岸田首相の同性婚に関する答弁と前首相秘書官の差別発言に対する声明

2023年2月8日

レインボーさいたまの会

岸田首相の同性婚に関する答弁と前首相秘書官の差別発言に対する声明

 荒井勝喜前首相秘書官の性的マイノリティや同性カップルについての明確な差別発言に関して、埼玉県内のLGBTQ当事者の課題に継続して取り組んできた団体として抗議を表明する。首相による秘書官の解任は当然の対処である。

 見逃してはならないのは、その前提となった首相の「同性婚の法制化は社会を変えてしまう」という趣旨の答弁自体、前政権の「慎重な検討を要する」からの前進が無く、「性自認、性表現あるいは性的指向に関係なく、誰もが同じ機会を得て、差別や暴力から保護されることを確保することへの我々の完全なコミットメントを再確認する」とした、昨年ドイツでのG7首脳会合共同宣言への岸田氏の首相としての合意にも反し、同合意に対する当事者・支援者の期待を大きく裏切るものであることだ。首相と政権の姿勢全般について、埼玉県の団体として強い懸念を表明したい。本年5月に開催されるG7サミットでは、既にコミットメントが確認されているLGBTQ関連課題に対し議長国としての決断を見せてもらいたい。
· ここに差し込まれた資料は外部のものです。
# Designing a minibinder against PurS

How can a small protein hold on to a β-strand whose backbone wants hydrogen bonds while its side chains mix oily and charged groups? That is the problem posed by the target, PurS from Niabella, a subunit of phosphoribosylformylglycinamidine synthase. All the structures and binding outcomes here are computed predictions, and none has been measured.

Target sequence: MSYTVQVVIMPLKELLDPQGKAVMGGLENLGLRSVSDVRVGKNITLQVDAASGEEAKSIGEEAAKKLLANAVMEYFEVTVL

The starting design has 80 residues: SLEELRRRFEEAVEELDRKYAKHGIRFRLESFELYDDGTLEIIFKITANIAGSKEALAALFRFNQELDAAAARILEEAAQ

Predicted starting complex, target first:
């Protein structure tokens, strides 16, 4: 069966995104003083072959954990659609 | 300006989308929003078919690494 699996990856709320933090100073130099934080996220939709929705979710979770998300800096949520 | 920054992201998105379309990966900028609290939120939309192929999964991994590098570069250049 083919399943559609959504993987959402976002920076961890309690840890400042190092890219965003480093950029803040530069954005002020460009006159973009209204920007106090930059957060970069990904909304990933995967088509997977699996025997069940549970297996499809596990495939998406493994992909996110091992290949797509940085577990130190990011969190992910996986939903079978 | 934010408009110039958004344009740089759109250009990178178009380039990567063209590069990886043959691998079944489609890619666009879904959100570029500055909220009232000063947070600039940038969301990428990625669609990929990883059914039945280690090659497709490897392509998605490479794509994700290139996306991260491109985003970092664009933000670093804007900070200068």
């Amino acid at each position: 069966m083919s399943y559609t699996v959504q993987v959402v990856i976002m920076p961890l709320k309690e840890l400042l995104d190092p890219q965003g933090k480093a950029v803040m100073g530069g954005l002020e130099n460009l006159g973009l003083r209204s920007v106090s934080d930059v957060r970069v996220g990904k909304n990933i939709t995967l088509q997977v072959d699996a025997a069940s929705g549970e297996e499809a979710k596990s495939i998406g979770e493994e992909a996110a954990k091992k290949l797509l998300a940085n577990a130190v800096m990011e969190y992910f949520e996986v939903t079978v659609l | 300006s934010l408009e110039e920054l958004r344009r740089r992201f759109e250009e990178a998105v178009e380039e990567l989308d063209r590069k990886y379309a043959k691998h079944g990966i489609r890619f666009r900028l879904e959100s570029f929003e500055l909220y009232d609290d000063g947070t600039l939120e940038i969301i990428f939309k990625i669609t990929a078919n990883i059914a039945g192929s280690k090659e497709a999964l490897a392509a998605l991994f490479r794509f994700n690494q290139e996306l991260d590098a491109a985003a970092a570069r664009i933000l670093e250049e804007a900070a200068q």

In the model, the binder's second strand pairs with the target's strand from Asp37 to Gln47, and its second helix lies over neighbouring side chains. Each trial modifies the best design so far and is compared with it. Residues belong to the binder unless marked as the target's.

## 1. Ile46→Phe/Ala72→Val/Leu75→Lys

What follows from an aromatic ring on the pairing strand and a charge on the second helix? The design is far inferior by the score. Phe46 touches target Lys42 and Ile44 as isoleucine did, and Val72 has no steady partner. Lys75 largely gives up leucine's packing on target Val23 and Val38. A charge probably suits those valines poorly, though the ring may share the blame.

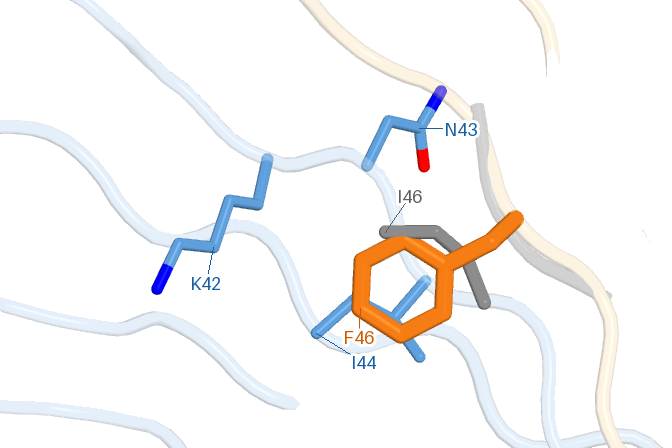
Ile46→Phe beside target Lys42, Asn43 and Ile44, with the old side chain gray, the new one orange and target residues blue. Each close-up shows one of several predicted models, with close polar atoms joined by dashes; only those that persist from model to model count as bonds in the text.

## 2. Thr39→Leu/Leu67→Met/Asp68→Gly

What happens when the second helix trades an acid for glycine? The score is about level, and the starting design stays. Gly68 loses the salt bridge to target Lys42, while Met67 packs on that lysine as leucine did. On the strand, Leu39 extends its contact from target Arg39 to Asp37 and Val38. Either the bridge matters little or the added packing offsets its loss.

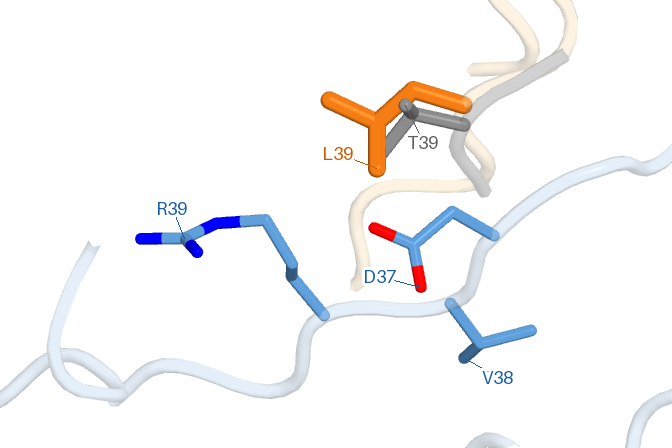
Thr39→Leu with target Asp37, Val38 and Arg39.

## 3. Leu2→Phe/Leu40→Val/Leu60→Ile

 当団体は、県内の基礎自治体および県に対して、性的マイノリティ当事者の困難の解消を訴えてきた。施策と啓発のシンボルとして有効な「パートナーシップ制度」の導入に関しては、県内基礎自治体の大部分での実現の目処が立ち、他の困難解消策の総合的な進展を促しながら、各自治体や企業への研修・講演等に力を入れている。自治体や企業の取り組みが、住民・勤労者の意識向上に成果を上げつつあるのを実感しているが、それだけに、国にしかできない立法・政策の立ち遅れが目立つようになっている。自治体や企業の、さらには当事者・地域住民の足を引っ張っていると言わざるを得ない。
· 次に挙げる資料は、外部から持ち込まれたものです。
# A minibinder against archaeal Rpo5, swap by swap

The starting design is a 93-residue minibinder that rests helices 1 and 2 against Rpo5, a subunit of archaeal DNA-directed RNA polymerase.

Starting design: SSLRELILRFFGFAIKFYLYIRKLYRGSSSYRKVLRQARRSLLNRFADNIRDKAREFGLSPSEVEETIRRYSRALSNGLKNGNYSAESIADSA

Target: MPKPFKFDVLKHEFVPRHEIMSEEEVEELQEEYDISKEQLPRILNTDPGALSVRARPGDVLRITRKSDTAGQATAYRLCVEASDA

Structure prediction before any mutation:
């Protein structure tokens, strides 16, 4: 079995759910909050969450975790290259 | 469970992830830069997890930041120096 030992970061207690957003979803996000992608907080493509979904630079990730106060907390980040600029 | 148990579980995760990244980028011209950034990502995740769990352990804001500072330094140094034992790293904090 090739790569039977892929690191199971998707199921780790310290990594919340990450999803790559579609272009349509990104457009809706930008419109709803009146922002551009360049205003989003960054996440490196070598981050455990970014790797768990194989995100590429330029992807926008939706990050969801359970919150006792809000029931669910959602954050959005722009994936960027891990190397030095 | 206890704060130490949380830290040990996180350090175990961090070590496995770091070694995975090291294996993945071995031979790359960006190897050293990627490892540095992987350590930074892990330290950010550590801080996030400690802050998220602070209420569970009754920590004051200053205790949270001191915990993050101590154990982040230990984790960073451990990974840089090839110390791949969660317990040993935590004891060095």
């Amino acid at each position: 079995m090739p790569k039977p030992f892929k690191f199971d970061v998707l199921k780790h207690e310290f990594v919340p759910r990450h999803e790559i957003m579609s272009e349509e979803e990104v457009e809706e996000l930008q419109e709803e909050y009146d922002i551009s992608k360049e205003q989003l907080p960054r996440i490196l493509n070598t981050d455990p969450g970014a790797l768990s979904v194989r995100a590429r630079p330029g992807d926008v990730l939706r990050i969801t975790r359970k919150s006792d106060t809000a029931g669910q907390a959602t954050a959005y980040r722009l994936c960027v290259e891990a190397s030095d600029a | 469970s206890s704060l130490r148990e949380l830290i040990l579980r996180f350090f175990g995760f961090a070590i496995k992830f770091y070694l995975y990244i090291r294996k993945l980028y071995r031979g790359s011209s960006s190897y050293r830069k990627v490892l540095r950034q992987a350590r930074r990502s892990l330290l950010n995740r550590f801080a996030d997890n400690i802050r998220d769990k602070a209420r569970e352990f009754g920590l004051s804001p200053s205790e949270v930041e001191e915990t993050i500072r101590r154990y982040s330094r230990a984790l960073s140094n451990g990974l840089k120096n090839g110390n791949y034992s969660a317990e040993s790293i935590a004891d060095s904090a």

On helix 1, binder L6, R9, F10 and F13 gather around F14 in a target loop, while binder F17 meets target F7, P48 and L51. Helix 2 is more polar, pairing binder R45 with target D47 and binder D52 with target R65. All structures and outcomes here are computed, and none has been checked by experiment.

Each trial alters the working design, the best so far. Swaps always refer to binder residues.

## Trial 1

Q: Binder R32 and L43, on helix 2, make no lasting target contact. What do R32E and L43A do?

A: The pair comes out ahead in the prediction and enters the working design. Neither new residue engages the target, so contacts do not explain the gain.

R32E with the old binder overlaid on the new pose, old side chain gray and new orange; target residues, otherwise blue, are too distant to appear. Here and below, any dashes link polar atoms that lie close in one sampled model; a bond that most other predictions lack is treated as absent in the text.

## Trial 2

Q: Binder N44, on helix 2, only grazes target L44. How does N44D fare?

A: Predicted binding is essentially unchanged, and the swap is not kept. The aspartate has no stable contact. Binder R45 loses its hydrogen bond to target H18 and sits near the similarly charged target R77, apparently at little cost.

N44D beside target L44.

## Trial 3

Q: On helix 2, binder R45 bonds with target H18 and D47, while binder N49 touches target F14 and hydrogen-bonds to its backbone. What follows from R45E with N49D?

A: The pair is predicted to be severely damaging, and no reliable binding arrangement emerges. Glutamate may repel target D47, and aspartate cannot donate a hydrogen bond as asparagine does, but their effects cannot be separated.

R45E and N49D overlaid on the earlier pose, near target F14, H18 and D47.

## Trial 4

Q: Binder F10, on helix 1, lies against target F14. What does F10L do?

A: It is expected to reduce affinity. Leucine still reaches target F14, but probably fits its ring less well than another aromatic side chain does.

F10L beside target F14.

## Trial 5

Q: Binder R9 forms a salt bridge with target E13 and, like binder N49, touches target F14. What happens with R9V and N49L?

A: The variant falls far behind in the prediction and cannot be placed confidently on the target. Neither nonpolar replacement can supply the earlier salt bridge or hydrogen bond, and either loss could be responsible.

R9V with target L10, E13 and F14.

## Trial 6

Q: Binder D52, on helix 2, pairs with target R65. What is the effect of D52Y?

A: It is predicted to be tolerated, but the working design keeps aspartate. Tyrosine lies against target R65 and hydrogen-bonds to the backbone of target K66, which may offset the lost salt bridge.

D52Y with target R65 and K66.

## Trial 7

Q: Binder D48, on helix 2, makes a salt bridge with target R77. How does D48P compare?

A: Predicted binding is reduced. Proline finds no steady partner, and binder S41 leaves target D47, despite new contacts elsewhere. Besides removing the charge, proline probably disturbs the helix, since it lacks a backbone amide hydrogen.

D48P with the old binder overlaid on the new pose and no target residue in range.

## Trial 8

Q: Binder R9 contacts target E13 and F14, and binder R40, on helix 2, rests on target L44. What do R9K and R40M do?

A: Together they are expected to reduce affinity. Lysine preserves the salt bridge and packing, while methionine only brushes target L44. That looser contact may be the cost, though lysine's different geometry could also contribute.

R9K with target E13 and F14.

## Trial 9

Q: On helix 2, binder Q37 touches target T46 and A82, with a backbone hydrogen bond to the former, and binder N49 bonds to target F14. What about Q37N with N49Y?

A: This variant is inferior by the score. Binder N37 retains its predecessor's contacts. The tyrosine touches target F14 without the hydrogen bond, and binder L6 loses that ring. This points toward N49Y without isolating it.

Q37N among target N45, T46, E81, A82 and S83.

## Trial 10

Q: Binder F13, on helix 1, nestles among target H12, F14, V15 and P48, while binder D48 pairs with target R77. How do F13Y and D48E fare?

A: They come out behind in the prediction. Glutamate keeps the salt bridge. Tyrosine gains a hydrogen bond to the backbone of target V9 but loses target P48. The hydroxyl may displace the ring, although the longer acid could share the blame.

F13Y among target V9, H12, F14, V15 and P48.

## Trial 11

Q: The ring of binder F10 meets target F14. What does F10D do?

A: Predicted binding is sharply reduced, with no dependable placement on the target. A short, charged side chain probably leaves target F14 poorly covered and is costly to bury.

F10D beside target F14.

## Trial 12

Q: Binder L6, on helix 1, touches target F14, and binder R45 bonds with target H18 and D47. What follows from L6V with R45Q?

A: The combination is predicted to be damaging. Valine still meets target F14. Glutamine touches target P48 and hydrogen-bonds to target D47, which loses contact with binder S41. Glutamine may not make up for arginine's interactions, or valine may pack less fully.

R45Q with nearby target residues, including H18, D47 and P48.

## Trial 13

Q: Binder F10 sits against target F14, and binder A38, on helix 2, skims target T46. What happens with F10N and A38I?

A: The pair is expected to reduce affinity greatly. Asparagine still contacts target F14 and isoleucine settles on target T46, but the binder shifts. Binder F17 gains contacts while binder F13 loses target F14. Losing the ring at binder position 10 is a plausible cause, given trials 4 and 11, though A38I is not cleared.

 報道では、政権与党の自民党が、2021年に自ら国会提出を差し止めた「LGBT理解増進法案」を改めて提出する方向で検討を始めたとされる。国の法制度に、職場でのハラスメントへの措置義務しか性的指向・性自認に関する規定が無い現状を見れば、小さな前進と捉えることはできるが、同法案が2年近く棚上げにされる間に社会の理解が進んだことにより法(案)としての役割や鮮度が失われ、2023年2月現在同法案の社会的意義が相対的に低下している。更にこの法案には、政府の責務として差別からの保護や機会均等策は含まれず、G7共同宣言を履行するにも全く不十分である。昨年制定された「埼玉県性の多様性を尊重した社会づくり条例」に性的指向・性自認を理由とする差別的取扱いの禁止が明確に盛り込まれたように、国レベルでもより具体的で実効性のある立法や政策を打ち出すことを求める。

 当団体が国に求める立法・政策・アクションは、国しか実現できない以下の3つの課題への対応である。
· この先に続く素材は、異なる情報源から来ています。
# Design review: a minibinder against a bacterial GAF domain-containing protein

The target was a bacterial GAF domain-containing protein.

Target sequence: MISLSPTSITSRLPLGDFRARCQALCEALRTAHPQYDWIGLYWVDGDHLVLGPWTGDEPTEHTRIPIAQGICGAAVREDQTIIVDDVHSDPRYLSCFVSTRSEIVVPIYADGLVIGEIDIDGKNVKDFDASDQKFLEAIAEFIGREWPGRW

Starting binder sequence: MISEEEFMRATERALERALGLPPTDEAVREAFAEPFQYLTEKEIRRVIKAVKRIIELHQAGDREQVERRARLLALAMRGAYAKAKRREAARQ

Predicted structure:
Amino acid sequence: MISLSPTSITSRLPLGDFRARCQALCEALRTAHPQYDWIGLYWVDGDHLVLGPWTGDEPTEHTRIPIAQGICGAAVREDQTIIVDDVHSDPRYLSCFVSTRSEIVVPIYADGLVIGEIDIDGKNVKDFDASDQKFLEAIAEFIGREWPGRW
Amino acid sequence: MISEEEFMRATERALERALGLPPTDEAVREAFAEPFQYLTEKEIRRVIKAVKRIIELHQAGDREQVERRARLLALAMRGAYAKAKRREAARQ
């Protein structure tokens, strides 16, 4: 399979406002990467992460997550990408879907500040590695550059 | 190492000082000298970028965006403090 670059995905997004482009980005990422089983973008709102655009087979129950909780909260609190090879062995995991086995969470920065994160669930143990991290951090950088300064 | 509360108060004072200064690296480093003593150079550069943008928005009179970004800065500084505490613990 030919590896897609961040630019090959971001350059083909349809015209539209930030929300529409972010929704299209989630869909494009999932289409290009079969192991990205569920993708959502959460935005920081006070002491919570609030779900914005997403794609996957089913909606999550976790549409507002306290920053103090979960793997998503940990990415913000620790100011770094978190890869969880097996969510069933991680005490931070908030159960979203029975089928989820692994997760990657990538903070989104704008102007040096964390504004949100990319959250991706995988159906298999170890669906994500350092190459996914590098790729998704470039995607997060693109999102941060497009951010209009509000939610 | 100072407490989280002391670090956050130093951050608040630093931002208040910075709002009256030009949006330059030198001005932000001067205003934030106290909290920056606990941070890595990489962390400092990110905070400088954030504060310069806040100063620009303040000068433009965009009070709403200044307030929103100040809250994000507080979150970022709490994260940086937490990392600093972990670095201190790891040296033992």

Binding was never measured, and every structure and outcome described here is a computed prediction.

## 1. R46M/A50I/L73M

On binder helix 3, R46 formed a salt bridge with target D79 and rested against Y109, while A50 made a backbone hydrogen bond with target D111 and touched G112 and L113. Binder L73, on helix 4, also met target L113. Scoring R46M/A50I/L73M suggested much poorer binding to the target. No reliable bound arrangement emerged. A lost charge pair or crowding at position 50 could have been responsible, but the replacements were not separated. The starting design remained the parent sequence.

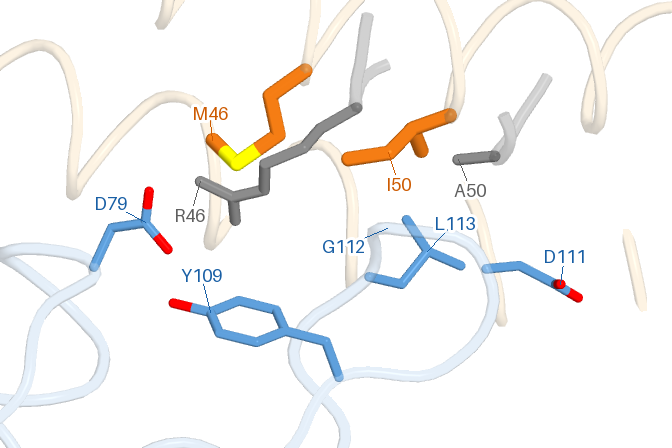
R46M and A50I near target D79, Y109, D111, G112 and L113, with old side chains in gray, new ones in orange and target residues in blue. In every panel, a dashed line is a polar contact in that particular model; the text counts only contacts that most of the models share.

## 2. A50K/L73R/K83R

  1. 性的指向・性自認に関する差別解消や禁止の法制化
  2. 婚姻から同性カップルが排除されている不平等の解消=同性婚の法制化
  3. 性同一性障害特例法の性別変更要件における、人権に反する要件(内性器の除去、未成年の子がないこと)の撤廃

 これらを国が実施してこそ、地域社会や職場における当事者の困難解消の前提が揃い、ひいては、社会から荒井前総理秘書官の発言のような、当事者の尊厳を傷つける言動を減少させることが期待できる。日本がG7議長国を務めることを契機に、既に遅れている共生社会への一歩を進めてほしい。